## Task to complete
Those lines of the material below that fall between its first line and the line with "Computed backbone of", both included, are to be repeated exactly.

## Data excerpts

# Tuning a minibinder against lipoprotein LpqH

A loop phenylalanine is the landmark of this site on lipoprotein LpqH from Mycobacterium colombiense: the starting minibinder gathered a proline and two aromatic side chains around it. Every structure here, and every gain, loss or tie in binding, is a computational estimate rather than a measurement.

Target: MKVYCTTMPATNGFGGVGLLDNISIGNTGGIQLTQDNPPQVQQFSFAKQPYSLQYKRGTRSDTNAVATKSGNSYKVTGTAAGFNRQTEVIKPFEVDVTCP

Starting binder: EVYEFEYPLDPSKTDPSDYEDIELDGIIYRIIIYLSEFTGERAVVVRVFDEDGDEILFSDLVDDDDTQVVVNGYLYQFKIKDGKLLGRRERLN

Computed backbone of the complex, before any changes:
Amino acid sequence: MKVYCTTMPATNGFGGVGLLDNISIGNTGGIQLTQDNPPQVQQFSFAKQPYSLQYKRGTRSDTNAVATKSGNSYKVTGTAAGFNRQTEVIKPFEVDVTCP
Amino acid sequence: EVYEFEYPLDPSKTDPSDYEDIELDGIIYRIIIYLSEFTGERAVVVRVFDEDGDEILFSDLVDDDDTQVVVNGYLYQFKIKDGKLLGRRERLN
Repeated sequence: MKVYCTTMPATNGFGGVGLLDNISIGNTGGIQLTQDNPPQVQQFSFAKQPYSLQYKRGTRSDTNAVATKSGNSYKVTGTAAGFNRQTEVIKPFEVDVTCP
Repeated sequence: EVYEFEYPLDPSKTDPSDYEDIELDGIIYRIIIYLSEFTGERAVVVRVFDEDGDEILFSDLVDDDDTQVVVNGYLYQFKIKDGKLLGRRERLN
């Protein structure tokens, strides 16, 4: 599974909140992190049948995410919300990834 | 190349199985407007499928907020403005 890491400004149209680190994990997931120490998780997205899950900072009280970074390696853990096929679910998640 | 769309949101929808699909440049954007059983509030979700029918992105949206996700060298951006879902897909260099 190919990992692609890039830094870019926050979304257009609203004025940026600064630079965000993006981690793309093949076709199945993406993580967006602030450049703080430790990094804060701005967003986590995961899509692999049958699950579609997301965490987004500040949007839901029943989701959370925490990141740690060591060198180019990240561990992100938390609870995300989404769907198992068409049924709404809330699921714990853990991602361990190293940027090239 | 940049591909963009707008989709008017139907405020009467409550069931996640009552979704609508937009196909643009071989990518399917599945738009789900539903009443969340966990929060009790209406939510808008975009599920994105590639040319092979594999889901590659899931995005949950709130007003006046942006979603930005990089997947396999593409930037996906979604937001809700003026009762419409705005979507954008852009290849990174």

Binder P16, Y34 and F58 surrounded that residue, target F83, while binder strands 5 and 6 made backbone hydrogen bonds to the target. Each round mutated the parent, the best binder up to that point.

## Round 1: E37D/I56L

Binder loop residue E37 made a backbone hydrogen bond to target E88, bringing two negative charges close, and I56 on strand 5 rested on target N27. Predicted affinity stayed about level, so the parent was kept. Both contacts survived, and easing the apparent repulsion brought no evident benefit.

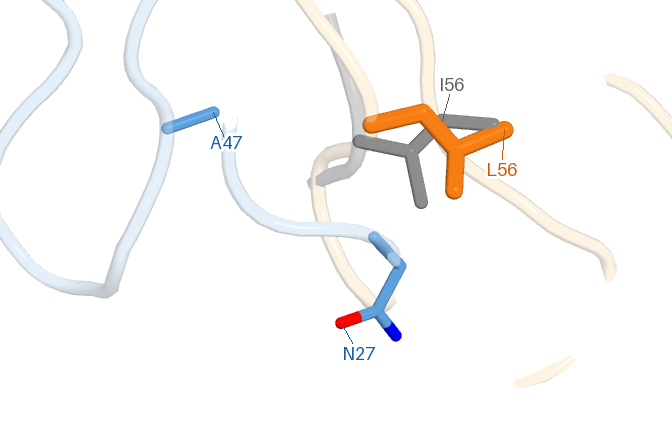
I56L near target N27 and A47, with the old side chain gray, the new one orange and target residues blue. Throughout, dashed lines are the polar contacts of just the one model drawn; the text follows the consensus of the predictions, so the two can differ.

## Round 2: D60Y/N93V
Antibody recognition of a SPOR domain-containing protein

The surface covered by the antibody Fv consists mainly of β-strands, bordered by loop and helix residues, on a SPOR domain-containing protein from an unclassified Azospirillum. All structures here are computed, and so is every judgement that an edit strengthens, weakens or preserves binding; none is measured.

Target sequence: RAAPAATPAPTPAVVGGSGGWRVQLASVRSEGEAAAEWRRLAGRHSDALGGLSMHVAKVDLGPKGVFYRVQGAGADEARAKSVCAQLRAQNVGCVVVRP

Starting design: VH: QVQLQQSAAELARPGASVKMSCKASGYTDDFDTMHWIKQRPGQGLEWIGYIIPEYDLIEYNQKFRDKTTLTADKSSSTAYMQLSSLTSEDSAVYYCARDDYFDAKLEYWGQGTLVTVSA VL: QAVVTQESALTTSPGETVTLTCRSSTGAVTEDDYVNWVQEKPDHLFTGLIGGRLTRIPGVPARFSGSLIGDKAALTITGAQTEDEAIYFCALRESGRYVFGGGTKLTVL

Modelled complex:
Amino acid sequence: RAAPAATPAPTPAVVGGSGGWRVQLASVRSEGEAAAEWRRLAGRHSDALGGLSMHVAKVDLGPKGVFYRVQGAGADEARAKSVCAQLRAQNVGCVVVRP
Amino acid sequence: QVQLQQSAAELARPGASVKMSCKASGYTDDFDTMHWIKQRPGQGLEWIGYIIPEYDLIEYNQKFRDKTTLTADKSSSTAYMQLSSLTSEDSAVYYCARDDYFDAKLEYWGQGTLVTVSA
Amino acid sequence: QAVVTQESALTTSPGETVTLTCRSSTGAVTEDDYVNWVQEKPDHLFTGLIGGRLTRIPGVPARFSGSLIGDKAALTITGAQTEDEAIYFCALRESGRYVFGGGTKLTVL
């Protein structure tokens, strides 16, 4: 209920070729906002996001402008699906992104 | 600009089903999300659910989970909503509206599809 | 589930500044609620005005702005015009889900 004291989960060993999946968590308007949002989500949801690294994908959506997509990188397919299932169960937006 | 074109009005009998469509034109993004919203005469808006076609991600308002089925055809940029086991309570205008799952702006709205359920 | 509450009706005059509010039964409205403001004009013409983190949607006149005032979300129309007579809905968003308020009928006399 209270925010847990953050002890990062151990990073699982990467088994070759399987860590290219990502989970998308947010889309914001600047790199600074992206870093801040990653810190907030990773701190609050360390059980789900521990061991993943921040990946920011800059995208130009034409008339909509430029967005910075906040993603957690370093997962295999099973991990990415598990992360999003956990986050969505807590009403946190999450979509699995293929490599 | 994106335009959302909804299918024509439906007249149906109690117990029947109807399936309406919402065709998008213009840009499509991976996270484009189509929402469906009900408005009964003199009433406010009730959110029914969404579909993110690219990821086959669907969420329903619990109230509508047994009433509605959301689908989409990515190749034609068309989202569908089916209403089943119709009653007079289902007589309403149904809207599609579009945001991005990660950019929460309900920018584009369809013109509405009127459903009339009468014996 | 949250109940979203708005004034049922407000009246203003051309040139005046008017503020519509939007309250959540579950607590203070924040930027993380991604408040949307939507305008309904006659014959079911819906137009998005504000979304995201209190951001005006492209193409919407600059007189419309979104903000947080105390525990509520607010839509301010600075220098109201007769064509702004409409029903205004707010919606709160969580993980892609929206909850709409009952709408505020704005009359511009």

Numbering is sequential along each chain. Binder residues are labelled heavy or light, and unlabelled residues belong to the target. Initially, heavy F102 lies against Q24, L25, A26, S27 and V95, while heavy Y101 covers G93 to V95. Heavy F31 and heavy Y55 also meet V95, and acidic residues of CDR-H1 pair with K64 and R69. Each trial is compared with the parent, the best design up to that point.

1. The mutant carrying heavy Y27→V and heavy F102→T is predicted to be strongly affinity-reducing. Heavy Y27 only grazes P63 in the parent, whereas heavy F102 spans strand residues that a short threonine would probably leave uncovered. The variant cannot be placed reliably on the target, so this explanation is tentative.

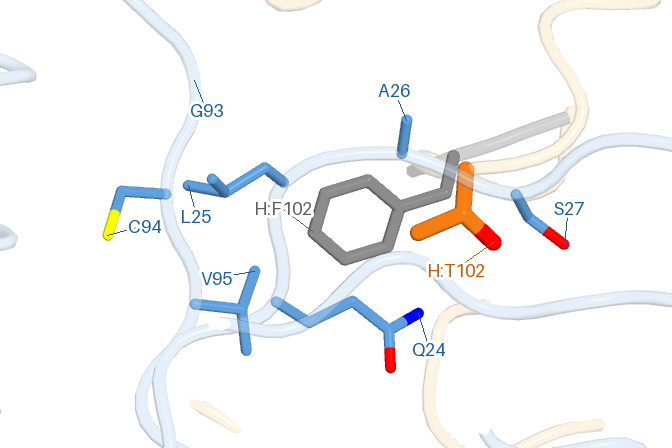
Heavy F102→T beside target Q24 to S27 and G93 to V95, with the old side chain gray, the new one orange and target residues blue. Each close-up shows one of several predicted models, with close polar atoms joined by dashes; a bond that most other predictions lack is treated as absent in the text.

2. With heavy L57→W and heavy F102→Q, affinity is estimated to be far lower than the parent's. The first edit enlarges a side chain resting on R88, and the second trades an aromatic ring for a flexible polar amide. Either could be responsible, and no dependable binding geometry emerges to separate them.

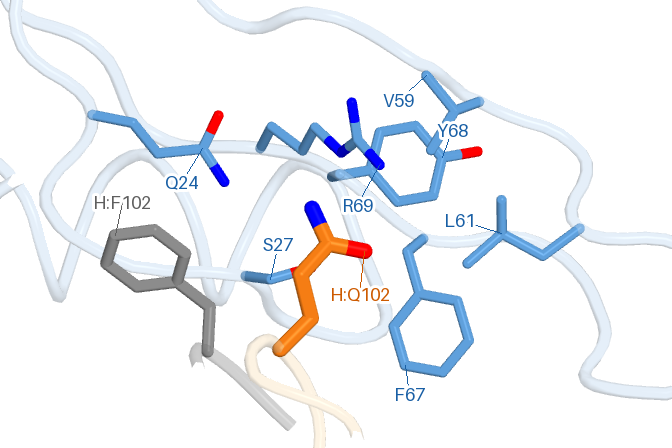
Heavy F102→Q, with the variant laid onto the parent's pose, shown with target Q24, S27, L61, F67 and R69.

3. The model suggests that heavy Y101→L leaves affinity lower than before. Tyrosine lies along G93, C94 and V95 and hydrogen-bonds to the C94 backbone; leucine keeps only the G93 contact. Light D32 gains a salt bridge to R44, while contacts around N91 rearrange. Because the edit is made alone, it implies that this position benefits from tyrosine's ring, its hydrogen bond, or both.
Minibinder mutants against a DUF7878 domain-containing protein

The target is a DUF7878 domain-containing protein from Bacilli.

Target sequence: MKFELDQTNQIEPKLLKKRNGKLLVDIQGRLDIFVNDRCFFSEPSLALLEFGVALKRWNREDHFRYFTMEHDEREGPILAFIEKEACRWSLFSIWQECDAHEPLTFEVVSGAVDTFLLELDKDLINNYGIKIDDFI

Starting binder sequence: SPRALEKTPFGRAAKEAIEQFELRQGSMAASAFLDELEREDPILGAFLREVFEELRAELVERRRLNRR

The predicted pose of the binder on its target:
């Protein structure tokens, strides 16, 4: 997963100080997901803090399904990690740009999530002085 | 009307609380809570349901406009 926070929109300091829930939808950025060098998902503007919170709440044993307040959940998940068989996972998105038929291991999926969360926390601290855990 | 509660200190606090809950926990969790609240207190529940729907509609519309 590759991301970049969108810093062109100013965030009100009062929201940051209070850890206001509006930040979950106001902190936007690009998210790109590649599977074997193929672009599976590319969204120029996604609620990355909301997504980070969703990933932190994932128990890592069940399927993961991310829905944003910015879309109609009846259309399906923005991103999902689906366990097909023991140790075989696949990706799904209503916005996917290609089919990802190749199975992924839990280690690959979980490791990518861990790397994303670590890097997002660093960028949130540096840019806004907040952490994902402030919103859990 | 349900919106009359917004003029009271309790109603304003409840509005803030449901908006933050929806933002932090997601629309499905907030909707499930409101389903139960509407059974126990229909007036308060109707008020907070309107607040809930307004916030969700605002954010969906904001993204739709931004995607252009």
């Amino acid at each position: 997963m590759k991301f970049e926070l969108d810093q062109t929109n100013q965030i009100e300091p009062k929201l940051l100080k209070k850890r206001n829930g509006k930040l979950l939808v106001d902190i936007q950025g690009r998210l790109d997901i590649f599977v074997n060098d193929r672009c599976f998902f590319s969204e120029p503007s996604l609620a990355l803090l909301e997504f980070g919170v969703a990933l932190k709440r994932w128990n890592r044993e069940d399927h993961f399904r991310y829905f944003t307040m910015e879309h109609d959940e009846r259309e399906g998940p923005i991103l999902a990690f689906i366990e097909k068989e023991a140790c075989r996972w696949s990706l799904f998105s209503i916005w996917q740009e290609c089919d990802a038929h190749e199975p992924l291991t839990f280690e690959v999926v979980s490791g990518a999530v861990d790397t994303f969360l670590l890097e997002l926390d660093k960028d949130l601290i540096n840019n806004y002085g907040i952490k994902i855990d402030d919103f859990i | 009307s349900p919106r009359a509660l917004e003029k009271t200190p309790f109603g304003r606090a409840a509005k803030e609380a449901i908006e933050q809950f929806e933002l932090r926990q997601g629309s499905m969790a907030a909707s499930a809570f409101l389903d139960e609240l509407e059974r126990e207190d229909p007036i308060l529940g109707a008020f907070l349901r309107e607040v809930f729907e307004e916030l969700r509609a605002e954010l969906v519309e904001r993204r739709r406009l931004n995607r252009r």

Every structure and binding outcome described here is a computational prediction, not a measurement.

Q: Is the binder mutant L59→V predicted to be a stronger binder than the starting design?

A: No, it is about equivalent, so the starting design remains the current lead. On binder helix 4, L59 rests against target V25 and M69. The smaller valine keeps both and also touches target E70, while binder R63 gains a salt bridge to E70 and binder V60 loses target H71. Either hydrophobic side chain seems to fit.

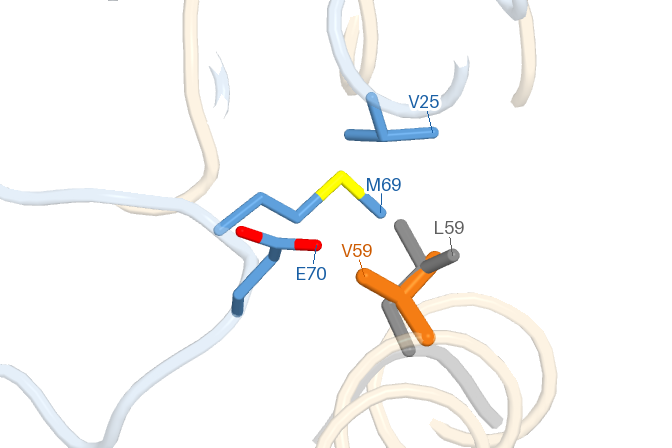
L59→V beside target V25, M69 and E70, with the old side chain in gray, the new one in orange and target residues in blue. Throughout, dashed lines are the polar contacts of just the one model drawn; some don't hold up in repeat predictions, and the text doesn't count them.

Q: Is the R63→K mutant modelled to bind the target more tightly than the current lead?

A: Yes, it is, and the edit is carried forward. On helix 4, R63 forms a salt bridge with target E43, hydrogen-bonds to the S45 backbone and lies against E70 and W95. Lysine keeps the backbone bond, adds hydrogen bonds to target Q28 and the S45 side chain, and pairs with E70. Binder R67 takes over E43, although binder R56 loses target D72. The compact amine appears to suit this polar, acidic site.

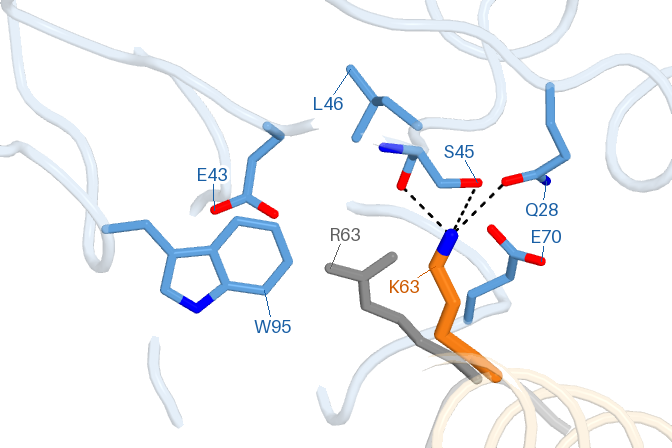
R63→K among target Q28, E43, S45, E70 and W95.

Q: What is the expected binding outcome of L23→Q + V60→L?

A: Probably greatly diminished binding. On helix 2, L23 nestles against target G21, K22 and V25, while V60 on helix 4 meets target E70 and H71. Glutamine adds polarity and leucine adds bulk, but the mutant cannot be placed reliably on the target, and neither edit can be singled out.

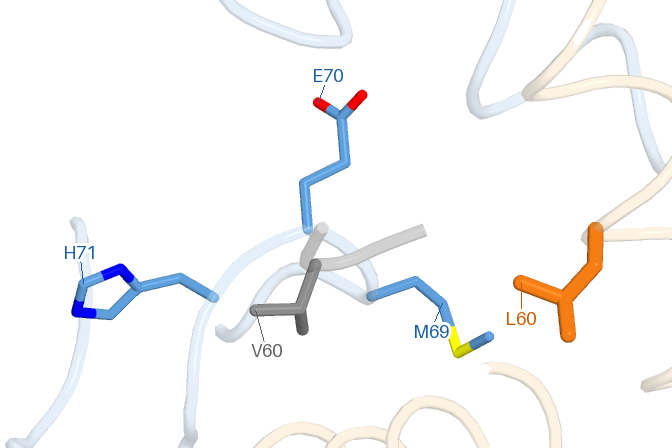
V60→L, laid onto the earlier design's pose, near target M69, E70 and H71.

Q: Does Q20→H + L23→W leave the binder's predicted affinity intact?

## Written solution
# Tuning a minibinder against lipoprotein LpqH

A loop phenylalanine is the landmark of this site on lipoprotein LpqH from Mycobacterium colombiense: the starting minibinder gathered a proline and two aromatic side chains around it. Every structure here, and every gain, loss or tie in binding, is a computational estimate rather than a measurement.

Target: MKVYCTTMPATNGFGGVGLLDNISIGNTGGIQLTQDNPPQVQQFSFAKQPYSLQYKRGTRSDTNAVATKSGNSYKVTGTAAGFNRQTEVIKPFEVDVTCP

Starting binder: EVYEFEYPLDPSKTDPSDYEDIELDGIIYRIIIYLSEFTGERAVVVRVFDEDGDEILFSDLVDDDDTQVVVNGYLYQFKIKDGKLLGRRERLN

Computed backbone of the complex, before any changes:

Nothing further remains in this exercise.